34833.fb2
А она всем своим существом, напряженным и сверхчувствительным, возражала против предстоящей разлуки, и не знала, как быть, что делать… только не стать смешной со своим чувством, не навязываться, чтобы он должен был страдать из-за нее? — Никогда! А без него. Без него… что без него? Это вообще не реально… «без него» для нее не существовало. Но получилось, как и предположить невозможно… Все окончившие, да их не так уж и много то было, получили распределение, и она — в печатавший их журнал. Получили все, кроме него… «Вы настолько талантливы, у Вас такая характеристика, что мы пока не можем подобрать вам места»! — Сверхвежливо улыбаясь, заявил ему чиновник в министерстве. Он был убит — и что только ни делал, где ни искал работы… да еще без диплома, потому что диплом выдавали после распределения по месту работы… ехидный заколдованный круг…

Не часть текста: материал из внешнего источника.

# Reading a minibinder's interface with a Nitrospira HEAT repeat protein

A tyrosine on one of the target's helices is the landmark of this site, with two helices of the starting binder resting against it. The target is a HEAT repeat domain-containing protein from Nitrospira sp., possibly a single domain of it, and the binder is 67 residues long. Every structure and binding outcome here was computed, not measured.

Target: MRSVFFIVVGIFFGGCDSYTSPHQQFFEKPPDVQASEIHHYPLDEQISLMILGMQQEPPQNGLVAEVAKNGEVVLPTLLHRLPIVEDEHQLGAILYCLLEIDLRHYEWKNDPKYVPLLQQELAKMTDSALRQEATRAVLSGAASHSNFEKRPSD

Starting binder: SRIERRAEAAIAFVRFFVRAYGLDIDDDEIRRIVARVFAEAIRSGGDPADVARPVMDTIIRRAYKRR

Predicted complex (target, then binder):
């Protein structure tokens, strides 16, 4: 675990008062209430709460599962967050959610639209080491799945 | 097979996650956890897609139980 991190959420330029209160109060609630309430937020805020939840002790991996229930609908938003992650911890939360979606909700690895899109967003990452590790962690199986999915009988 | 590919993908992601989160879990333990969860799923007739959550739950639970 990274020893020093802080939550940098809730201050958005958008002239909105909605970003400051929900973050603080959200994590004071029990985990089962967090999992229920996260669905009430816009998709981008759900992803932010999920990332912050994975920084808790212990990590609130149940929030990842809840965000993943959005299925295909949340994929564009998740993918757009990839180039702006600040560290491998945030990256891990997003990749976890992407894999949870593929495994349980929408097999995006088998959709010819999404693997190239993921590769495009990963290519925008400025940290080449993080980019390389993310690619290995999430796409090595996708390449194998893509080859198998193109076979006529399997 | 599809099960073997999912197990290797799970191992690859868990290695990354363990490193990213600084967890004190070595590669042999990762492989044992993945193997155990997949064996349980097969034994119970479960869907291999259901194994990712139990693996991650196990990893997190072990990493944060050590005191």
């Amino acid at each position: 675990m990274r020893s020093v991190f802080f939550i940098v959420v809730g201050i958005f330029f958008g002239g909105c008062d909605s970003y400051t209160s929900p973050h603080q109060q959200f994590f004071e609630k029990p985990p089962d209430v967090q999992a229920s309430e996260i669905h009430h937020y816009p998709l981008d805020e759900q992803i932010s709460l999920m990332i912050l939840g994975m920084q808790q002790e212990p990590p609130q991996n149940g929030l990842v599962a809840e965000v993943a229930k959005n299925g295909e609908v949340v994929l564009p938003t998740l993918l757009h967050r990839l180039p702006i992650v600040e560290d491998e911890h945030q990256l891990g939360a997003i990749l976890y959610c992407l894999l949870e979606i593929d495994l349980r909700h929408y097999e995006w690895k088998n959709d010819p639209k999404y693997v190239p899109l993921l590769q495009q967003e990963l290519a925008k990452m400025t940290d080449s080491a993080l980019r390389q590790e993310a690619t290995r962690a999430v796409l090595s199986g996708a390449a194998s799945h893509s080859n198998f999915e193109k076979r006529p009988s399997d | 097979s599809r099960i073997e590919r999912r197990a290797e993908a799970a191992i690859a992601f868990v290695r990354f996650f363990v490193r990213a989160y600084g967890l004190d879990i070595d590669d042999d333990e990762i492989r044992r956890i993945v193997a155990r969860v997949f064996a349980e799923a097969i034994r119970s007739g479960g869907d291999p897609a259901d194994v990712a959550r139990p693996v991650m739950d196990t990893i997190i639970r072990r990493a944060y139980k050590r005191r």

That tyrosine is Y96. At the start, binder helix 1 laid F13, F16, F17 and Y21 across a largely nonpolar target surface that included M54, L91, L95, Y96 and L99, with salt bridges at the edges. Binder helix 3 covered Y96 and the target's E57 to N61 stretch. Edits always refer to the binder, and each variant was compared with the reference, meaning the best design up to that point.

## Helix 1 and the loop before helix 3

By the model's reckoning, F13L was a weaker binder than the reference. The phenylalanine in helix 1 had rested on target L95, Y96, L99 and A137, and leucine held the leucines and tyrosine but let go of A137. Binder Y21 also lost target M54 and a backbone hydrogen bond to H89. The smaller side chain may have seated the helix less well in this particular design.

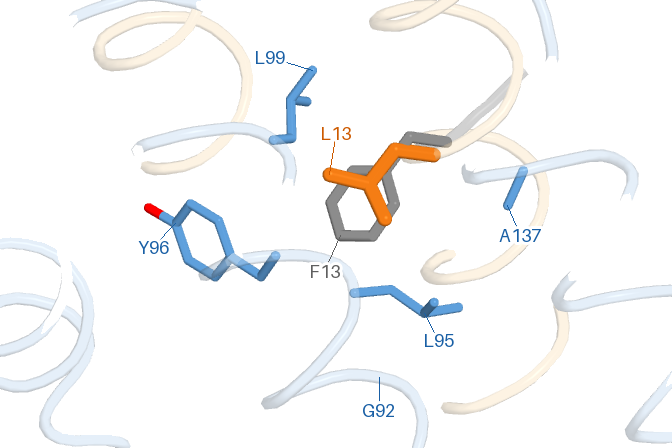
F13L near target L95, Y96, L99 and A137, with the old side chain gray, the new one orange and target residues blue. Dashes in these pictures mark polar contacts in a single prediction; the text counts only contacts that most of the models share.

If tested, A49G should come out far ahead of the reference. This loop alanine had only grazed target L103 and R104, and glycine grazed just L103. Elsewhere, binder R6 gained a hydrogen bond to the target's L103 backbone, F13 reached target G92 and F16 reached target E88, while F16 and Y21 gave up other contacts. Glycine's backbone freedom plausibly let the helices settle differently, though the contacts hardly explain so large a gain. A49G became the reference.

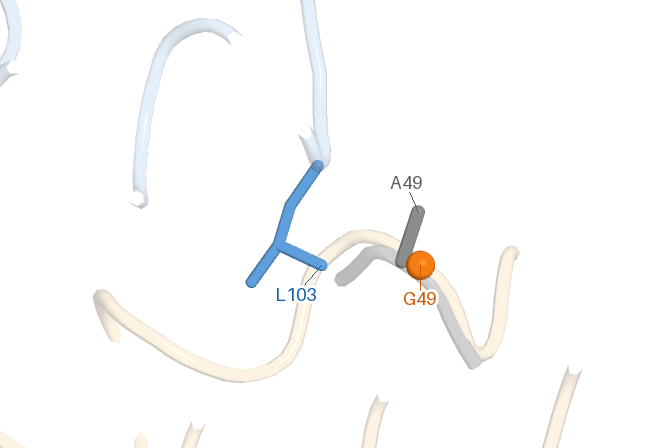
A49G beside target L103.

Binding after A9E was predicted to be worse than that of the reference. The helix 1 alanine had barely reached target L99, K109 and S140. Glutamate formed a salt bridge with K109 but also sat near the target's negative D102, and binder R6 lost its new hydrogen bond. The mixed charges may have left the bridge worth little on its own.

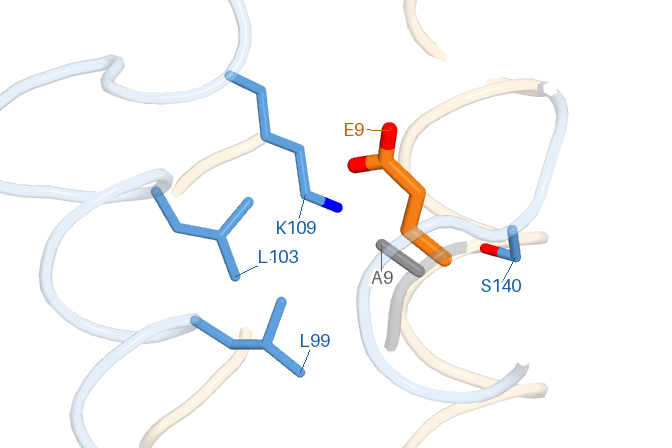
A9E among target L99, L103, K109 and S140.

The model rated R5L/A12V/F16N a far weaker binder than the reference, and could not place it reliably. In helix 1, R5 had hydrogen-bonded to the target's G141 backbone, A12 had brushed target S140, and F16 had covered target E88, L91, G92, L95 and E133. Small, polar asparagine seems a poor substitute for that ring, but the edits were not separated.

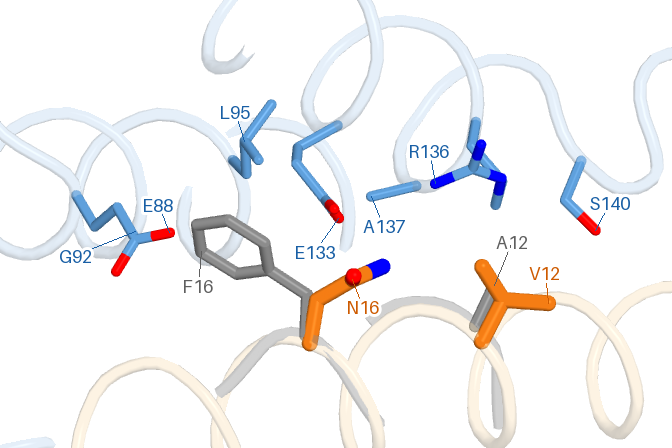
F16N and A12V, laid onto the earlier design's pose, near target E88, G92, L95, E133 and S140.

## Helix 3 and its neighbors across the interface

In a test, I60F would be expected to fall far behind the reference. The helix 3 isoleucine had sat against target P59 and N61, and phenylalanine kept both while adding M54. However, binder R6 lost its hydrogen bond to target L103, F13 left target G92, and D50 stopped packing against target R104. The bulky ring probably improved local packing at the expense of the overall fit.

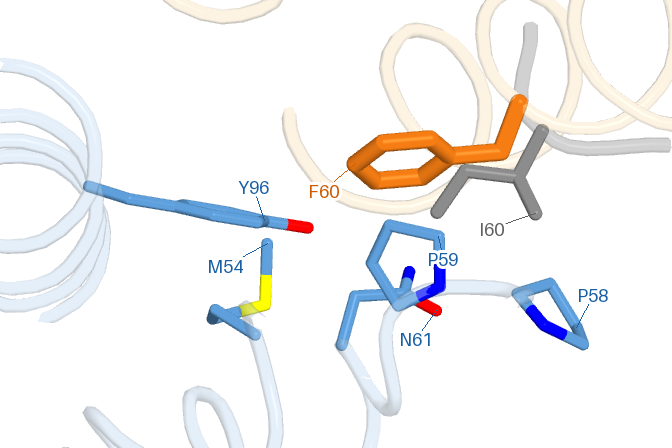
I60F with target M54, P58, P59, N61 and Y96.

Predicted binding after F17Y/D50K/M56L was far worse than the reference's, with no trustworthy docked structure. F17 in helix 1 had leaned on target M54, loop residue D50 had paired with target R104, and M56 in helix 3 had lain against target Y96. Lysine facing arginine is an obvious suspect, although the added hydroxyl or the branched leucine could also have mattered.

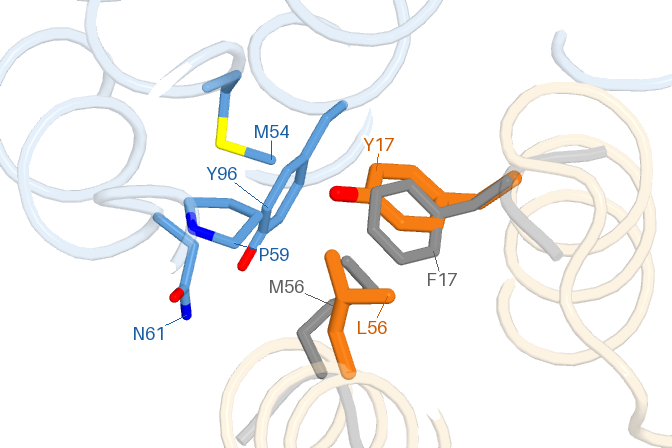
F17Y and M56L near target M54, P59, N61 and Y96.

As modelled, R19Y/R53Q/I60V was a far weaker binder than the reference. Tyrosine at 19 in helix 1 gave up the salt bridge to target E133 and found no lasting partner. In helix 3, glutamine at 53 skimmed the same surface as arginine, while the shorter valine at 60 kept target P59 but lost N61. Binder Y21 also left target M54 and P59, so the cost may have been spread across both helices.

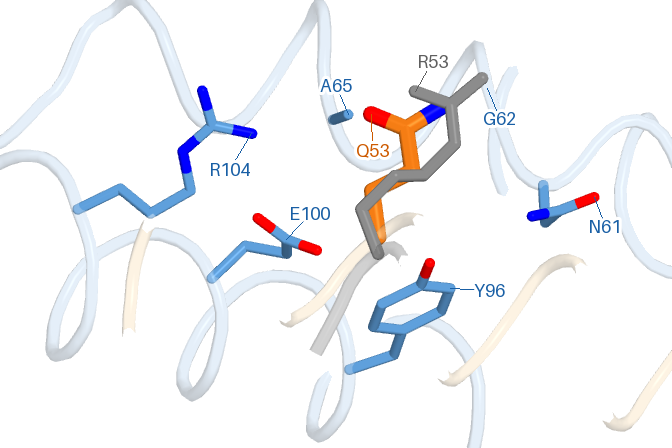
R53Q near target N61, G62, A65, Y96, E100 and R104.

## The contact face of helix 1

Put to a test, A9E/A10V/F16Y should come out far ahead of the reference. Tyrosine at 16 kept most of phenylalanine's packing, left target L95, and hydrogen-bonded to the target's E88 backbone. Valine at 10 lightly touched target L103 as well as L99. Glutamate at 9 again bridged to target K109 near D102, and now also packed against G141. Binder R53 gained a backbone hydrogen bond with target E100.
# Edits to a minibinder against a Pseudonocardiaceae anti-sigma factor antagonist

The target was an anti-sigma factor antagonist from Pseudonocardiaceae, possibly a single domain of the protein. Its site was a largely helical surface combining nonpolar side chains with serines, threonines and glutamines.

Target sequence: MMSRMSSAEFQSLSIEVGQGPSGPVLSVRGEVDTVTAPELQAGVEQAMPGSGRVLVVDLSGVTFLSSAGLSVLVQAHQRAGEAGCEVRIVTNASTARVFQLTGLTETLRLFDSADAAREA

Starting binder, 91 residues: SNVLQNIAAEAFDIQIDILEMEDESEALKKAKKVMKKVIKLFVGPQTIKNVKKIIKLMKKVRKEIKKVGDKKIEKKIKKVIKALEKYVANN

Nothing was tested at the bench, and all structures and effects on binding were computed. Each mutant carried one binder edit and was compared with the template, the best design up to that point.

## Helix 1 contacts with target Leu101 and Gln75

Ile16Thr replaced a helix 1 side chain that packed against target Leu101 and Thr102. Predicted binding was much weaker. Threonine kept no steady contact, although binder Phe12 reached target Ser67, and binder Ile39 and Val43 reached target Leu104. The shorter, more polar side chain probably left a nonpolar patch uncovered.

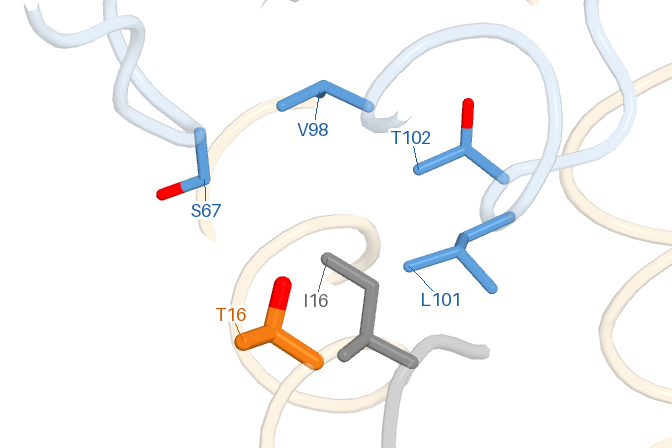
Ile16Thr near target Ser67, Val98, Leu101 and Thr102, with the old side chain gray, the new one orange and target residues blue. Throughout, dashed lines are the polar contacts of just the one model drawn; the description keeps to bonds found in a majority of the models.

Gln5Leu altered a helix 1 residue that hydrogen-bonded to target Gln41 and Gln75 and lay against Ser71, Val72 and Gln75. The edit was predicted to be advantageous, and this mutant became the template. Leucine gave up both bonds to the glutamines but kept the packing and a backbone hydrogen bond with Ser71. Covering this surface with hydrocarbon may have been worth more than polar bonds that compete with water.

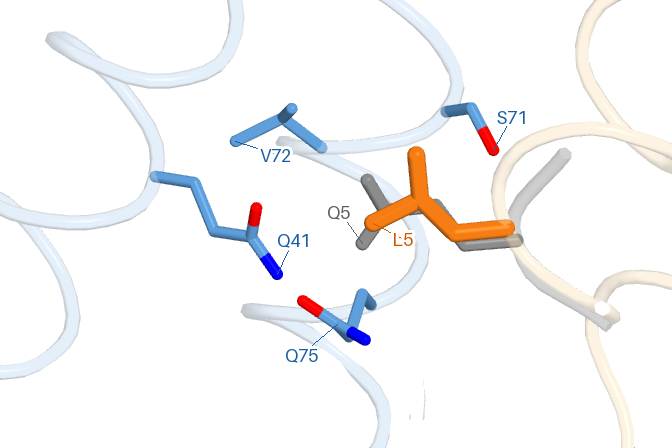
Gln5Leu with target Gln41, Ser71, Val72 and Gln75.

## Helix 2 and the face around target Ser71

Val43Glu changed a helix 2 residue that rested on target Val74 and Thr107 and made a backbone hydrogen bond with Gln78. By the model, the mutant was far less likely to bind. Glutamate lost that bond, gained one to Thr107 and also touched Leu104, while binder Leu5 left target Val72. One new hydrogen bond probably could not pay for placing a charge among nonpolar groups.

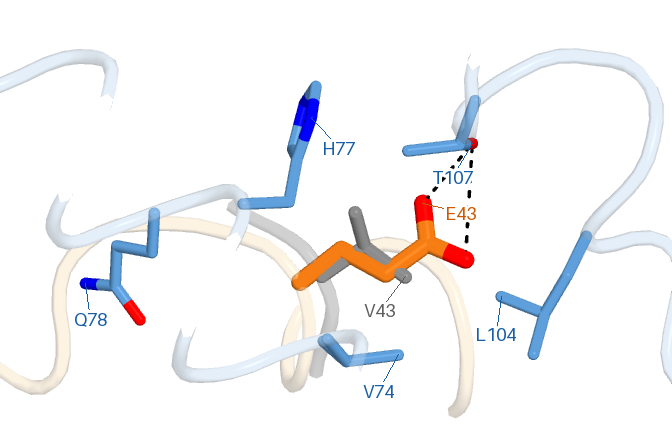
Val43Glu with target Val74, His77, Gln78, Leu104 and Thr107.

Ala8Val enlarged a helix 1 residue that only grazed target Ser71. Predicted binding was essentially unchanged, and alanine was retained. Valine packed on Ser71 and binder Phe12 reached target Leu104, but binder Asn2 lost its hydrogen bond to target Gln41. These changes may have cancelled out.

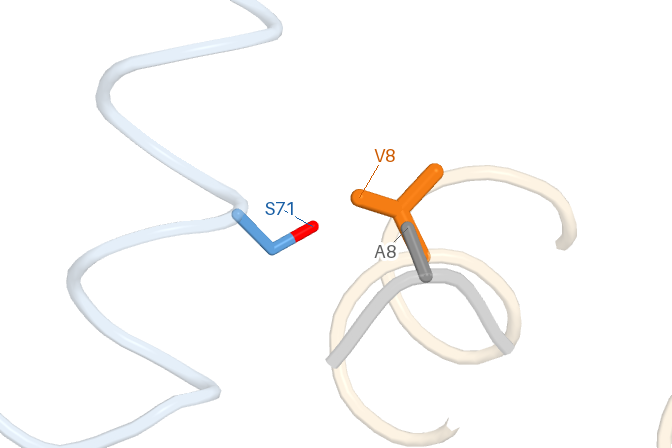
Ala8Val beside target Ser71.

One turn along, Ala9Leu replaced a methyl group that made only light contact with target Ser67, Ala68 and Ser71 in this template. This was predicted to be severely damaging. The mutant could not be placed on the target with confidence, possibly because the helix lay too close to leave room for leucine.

Она даже поежилась, вспомнив это время… зато виделись опять каждый вечер… а тут грянуло «Дело врачей». Они и раньше говорили о его национальности (она знала, что такое быть изгоем после того, как забрали отца) — обид и страхов хватало, но теперь просто стало физически страшно… может оттого, что понимать больше начали, стали старше, а может, и, правда, так страшно еще не было… еврей превратилось в клеймо. Проклятие. Было ясно: теперь без работы — смерть… «беспачпортному»… И она взялась за телефон. Побежала по друзьям. Знакомым. Знакомым знакомых…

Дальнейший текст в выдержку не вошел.